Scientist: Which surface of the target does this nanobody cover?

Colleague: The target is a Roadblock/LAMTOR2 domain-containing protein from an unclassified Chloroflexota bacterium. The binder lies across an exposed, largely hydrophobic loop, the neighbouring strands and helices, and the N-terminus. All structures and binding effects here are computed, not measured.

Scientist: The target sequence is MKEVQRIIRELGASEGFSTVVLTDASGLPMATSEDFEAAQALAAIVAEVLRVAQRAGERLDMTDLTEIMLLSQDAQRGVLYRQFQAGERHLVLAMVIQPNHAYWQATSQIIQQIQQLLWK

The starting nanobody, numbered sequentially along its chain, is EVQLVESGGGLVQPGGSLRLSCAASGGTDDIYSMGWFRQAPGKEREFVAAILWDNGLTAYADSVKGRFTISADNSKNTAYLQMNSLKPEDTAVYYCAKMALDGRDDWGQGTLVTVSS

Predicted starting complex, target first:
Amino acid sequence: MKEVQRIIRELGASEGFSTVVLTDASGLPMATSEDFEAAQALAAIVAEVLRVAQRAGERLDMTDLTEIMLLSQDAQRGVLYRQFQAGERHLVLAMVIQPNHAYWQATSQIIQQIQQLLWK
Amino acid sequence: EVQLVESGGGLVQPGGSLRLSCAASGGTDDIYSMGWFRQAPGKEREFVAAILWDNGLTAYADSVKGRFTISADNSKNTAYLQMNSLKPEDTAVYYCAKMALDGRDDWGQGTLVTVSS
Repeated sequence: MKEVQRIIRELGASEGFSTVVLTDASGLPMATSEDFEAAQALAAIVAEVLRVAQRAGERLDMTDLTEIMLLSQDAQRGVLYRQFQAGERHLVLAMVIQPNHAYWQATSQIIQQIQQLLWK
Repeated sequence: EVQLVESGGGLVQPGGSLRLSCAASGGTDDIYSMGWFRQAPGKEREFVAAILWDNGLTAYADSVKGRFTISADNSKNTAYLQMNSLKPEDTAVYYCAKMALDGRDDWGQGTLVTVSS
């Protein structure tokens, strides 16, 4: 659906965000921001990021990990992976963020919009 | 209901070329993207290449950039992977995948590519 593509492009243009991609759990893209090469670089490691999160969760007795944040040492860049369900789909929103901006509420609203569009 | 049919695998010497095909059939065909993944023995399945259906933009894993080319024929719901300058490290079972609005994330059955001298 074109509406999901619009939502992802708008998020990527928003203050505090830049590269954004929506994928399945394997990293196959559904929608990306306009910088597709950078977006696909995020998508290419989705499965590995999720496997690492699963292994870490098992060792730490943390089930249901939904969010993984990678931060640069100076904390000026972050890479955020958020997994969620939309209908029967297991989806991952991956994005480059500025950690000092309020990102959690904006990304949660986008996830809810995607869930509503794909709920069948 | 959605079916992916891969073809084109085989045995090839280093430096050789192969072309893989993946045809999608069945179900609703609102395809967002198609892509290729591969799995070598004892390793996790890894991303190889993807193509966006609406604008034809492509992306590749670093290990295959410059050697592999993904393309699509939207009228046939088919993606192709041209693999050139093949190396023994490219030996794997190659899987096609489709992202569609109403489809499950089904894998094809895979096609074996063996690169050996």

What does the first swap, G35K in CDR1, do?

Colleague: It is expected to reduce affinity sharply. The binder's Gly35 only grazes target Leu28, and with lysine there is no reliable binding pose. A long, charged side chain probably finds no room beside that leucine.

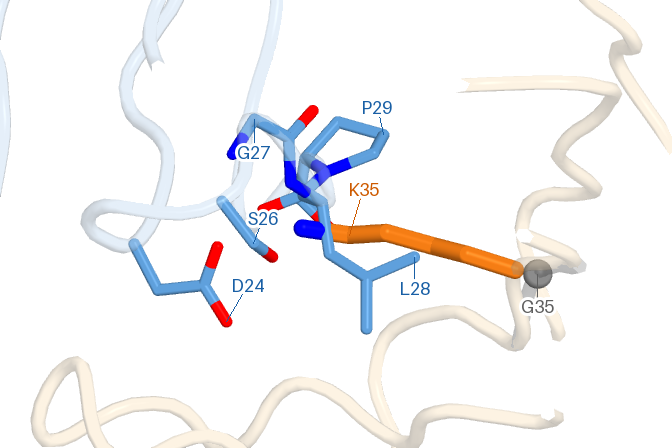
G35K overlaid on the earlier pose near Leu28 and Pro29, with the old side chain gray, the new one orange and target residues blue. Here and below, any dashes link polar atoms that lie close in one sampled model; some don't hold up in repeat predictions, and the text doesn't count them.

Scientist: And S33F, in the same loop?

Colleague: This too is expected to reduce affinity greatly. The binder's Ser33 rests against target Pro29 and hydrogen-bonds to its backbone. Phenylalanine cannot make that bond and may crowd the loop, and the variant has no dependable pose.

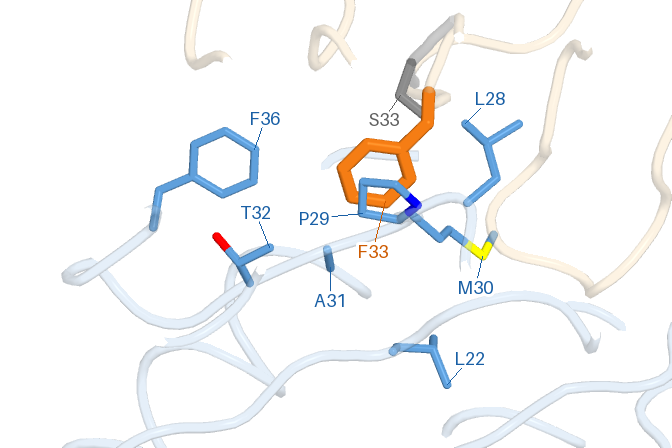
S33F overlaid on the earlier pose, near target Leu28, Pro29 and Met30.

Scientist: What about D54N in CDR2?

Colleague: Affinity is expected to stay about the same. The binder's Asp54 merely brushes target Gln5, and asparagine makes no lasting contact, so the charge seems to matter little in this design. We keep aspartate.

◆ ◆ ◆ ◆

**EXERCISE REQUIREMENTS:**
Go through the listing, find each line with the word "reduce", and copy it.

**RESPONSE AREA:**
Colleague: It is expected to reduce affinity sharply. The binder's Gly35 only grazes target Leu28, and with lysine there is no reliable binding pose. A long, charged side chain probably finds no room beside that leucine.
Colleague: This too is expected to reduce affinity greatly. The binder's Ser33 rests against target Pro29 and hydrogen-bonds to its backbone. Phenylalanine cannot make that bond and may crowd the loop, and the variant has no dependable pose.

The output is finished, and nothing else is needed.